In most reviews attempting to define the Nagra house sound, variations on sumptuous dominate. This suggests that the Swiss are very concerned with what's vaguely grouped under tone or timbre. Of the three components supplied, the MSA exhibited the least of this yet clearly carried distilled remnants versus something cooler and more lit up like my F5. I'd characterize the MSA as microdynamically pushing the envelope of the more affordable but quality Mosfet amps I had on hand. Macrodynamically it will be power limited at least in stereo mode yet relative to neighbourly peace and what I can realistically listen to, this never became an issue and was relevant only vis-à-vis my headphone reference.


If the most useful reviews condense a component's performance into one or two core features the writers are certain will translate across various systems to not bother with details that wouldn't survive outside their own setups, I'd single out for the MSA its handling of massed strings. Be it the elegiac Adagio for Strings by Samuel Barber, the Adagio of Prokovief's 5th Symphony, any Bruckner Andante or the saucy mayhem of a large Budapest gypsy ensemble doing a csardas or doïna, the Nagra indulged that typically (controlled!) tube thang of layering and burnished tone colors.

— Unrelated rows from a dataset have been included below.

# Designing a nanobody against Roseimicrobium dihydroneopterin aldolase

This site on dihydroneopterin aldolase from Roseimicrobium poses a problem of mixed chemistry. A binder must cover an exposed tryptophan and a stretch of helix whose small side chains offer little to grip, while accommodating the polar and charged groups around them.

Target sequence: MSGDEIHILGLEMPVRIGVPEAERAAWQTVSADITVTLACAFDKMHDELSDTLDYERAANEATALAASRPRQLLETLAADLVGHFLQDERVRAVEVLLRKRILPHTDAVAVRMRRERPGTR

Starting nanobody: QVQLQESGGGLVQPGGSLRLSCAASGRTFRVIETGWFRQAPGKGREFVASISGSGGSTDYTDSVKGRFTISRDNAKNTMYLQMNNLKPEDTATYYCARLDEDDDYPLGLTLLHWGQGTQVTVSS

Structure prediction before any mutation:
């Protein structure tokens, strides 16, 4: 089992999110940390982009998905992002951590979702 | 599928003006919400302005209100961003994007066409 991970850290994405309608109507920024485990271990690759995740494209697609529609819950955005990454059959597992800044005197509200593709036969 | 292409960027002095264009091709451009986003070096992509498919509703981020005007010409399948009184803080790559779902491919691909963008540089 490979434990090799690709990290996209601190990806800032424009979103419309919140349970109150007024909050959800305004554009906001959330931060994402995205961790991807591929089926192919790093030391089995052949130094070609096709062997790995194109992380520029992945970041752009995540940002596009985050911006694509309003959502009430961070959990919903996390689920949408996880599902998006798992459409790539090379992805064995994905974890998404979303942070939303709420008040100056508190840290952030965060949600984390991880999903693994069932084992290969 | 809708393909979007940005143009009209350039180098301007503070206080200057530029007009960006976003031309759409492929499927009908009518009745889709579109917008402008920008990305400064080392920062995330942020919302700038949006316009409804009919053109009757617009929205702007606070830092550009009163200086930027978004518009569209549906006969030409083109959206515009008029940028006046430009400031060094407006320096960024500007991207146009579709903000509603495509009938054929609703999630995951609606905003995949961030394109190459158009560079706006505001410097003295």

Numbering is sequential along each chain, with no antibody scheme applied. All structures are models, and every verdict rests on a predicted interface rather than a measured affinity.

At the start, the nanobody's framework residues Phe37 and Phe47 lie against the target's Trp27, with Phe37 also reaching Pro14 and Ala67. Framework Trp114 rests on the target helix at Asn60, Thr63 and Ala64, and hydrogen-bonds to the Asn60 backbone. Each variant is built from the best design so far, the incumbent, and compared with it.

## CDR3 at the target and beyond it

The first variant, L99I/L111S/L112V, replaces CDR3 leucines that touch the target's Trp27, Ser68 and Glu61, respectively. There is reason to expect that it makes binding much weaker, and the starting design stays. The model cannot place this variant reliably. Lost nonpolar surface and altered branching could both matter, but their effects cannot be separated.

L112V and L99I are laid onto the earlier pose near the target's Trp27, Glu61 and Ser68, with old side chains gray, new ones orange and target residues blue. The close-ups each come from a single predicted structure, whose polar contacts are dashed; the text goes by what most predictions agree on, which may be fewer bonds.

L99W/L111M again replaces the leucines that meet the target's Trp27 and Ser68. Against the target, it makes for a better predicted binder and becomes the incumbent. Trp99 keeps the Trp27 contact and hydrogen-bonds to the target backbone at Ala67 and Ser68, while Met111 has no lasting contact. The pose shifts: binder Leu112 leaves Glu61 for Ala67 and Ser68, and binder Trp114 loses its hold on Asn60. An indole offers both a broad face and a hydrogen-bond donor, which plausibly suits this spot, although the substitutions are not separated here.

Blistery Flamenco guitar arpeggios and rasgueados, close-mic'd drum set workouts or brutal club fare with hard-as-nails bass beats weren't a special forté. Piano, violin and cello as the three classical instruments most cruel to transistor amps were. That's because the MSA focused on the sustain of tones while its excellent S/N ratio tracked decays very keenly. The Nagra then differed a bit from precedents in my circle of acquaintances. It didn't compromise good dynamic reflexes with its deliberate orientation towards minor warmth and mellower edges. Often warmer amps become cuddly and portly. They slow down. The MSA didn't. It did however refuse to get ugly. Music that only sounds authentic with maximum grit and bright shards underwent a Swiss civility makeover. That's part of this package.


This squarely applied also to other speakers like Aurelia's Cerica from Finland which were in at the same time. If you think legato not staccato, you've pegged the MSA's essence. If you think tube like, you will have to reference not the Yamamoto A-09S but something like my white Serbian EL84 push/pull monos. Their two local feedback loops of 0.3 and 4dB through the interstage and output transformers respectively 'mow grass' very deliberately (cancel THD). My current assessment of the Kaivalyas pegs them as about 30% tube, 70% transistor. I'd place the MSA on similar turf. It's likely why in past Nagra presentations, I've always preferred this amplifier to the company's own valve amps. Their Mosfet Stereo Amp distills just enough tube flavor to really suit this reformed valve appreciator.